§ **ASSIGNMENT**
Your answer should consist of the lines below that hold the word "earlier".

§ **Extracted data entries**
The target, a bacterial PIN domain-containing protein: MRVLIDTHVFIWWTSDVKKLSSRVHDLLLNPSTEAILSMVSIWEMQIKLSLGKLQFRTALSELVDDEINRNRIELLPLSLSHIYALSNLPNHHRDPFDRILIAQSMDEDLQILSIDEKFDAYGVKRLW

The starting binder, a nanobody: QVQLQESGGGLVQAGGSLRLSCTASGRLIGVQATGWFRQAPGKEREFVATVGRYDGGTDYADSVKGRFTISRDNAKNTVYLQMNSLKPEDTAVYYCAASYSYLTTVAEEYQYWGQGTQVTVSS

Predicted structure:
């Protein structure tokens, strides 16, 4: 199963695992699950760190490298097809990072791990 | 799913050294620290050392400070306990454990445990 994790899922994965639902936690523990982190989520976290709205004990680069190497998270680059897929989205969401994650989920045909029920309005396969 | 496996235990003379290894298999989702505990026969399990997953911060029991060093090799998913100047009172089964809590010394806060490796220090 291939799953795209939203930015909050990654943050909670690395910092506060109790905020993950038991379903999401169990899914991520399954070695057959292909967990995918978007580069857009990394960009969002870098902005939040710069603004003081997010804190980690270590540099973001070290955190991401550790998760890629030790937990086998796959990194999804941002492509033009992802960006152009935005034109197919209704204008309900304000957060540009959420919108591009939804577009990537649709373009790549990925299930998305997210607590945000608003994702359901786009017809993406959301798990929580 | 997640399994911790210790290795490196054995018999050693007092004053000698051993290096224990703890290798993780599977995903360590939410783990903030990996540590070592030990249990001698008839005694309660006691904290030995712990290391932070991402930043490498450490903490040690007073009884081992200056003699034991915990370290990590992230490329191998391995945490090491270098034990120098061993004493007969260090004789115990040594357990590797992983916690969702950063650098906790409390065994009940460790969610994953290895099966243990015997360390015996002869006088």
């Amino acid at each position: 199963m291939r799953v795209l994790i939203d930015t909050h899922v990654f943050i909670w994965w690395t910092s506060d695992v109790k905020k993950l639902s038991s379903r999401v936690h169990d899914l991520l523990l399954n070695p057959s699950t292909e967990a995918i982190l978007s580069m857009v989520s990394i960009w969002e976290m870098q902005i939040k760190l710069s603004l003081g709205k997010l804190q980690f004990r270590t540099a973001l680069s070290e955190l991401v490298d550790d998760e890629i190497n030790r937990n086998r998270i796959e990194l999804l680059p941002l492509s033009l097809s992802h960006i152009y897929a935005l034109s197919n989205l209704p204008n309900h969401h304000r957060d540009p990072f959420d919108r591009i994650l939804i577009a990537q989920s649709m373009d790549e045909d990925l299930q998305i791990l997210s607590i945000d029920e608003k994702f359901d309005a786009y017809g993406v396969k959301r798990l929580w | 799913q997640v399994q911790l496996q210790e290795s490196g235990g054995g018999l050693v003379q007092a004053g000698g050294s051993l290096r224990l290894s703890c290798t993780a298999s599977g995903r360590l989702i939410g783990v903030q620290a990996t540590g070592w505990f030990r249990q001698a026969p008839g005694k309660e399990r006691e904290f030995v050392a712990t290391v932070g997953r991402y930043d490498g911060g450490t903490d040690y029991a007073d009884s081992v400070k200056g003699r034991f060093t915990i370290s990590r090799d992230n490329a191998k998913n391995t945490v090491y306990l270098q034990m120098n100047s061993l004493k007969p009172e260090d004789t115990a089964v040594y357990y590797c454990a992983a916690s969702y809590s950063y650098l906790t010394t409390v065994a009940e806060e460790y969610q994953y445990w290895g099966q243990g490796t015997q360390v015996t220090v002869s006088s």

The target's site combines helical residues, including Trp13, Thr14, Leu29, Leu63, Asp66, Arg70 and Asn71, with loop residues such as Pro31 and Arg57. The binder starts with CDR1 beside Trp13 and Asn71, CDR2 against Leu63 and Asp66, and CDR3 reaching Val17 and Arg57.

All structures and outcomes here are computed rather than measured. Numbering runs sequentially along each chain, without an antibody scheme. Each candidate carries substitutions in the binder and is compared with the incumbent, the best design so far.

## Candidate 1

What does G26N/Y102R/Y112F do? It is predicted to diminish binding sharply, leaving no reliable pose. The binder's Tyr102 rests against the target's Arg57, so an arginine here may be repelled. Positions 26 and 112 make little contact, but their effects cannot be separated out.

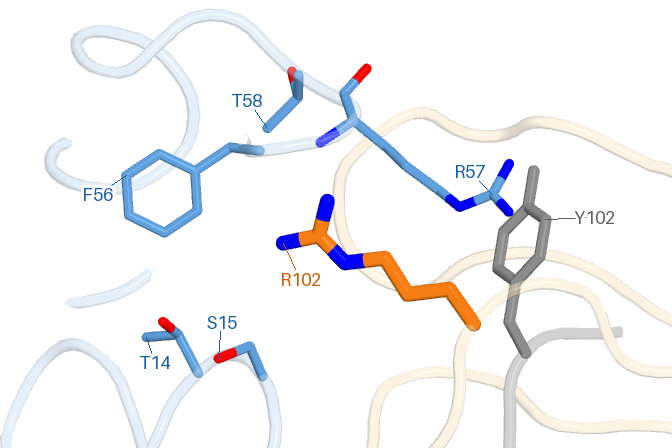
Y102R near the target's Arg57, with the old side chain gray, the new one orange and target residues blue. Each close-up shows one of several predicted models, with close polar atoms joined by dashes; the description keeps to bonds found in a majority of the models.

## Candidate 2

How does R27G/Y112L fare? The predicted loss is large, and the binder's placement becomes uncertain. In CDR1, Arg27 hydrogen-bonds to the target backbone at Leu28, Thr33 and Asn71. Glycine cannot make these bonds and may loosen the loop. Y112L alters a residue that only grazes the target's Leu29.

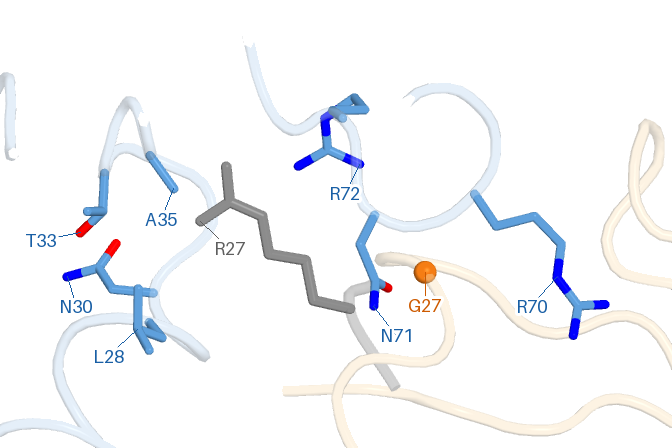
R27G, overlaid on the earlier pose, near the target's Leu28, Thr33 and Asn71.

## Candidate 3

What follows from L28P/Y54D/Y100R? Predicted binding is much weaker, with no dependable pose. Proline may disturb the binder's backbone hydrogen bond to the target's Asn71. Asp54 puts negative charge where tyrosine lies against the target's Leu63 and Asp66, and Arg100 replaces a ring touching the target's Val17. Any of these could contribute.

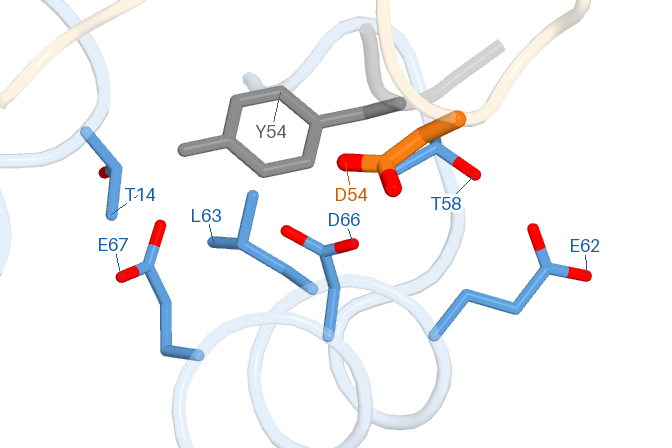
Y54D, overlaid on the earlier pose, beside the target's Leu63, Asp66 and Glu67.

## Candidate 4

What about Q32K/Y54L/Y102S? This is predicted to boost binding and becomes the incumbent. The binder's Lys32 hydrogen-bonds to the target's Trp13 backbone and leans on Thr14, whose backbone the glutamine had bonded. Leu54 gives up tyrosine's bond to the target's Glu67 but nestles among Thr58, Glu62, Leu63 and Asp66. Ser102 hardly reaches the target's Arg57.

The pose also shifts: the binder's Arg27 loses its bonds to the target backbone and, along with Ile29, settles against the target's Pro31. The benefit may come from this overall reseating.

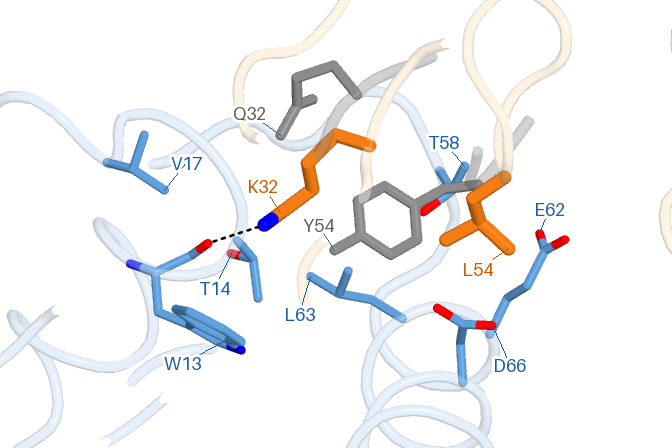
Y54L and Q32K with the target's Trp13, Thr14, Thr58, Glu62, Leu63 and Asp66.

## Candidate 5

§ **PROBLEM SOLUTION**
R27G, overlaid on the earlier pose, near the target's Leu28, Thr33 and Asn71.
Y54D, overlaid on the earlier pose, beside the target's Leu63, Asp66 and Glu67.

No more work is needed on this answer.